■ **PROBLEM TO SOLVE**
For this exercise, please reproduce the records below word for word, from the first line through the line with "Starting antibody variable".

Data excerpts
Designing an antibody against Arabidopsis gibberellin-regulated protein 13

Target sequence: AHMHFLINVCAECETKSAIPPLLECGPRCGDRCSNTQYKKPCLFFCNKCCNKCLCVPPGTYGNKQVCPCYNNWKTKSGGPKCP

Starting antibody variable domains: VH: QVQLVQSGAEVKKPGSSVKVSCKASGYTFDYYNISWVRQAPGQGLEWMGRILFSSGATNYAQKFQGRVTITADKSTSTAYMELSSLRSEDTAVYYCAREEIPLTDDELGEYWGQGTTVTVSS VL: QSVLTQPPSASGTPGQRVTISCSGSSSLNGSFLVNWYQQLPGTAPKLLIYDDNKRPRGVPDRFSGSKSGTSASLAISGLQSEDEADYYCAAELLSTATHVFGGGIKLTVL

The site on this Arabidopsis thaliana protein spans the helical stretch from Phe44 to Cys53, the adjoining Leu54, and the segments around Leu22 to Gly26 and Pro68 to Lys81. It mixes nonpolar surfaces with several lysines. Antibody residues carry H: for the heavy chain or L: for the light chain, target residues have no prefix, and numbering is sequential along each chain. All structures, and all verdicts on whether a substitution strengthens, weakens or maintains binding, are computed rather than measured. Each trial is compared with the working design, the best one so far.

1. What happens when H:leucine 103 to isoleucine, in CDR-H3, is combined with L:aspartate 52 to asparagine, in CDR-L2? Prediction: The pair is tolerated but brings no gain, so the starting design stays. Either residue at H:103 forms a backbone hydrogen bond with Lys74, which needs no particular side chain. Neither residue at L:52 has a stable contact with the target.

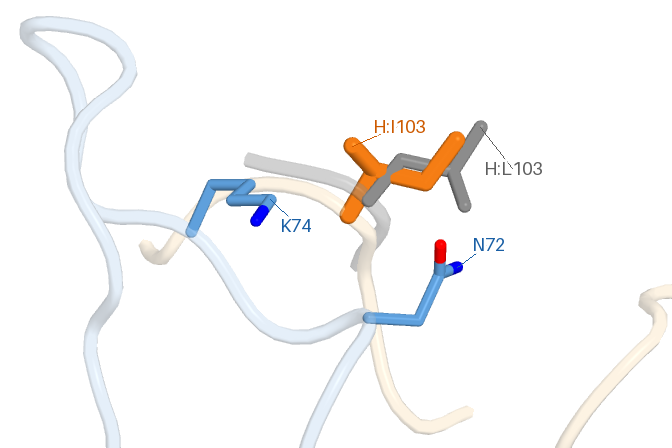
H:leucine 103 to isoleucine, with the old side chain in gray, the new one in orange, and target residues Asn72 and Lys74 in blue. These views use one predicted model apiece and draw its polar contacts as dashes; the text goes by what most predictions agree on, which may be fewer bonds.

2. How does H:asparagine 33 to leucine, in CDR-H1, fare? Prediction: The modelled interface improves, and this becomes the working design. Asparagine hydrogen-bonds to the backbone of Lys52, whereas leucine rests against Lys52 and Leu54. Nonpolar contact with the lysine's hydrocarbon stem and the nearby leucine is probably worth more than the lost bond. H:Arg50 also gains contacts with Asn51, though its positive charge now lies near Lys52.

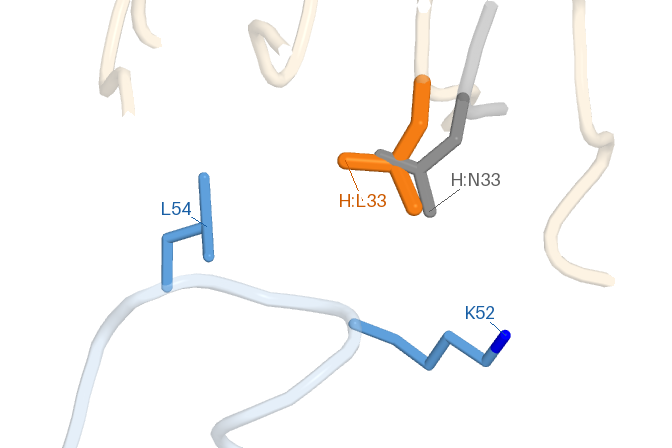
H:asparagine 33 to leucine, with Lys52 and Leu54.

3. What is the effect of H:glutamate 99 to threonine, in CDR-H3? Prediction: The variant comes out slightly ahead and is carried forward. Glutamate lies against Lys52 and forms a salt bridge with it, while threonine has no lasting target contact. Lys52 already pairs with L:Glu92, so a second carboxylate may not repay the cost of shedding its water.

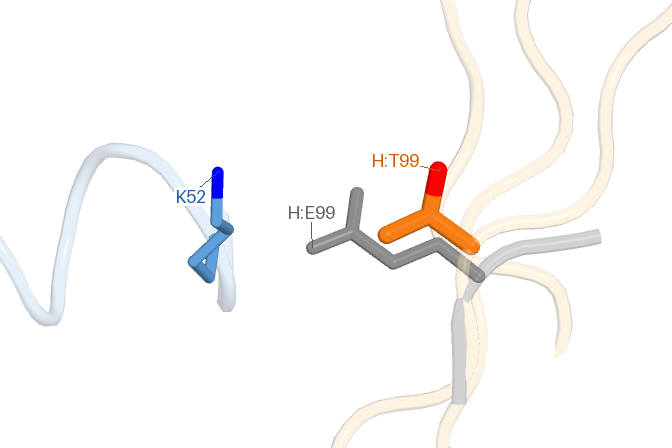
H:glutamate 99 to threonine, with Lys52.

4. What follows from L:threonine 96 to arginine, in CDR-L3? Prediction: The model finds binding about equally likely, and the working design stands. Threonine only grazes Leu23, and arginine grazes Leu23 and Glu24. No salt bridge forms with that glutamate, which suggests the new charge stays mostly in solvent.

■ **SOLVED EXERCISE**
Designing an antibody against Arabidopsis gibberellin-regulated protein 13

Target sequence: AHMHFLINVCAECETKSAIPPLLECGPRCGDRCSNTQYKKPCLFFCNKCCNKCLCVPPGTYGNKQVCPCYNNWKTKSGGPKCP

Starting antibody variable domains: VH: QVQLVQSGAEVKKPGSSVKVSCKASGYTFDYYNISWVRQAPGQGLEWMGRILFSSGATNYAQKFQGRVTITADKSTSTAYMELSSLRSEDTAVYYCAREEIPLTDDELGEYWGQGTTVTVSS VL: QSVLTQPPSASGTPGQRVTISCSGSSSLNGSFLVNWYQQLPGTAPKLLIYDDNKRPRGVPDRFSGSKSGTSASLAISGLQSEDEADYYCAAELLSTATHVFGGGIKLTVL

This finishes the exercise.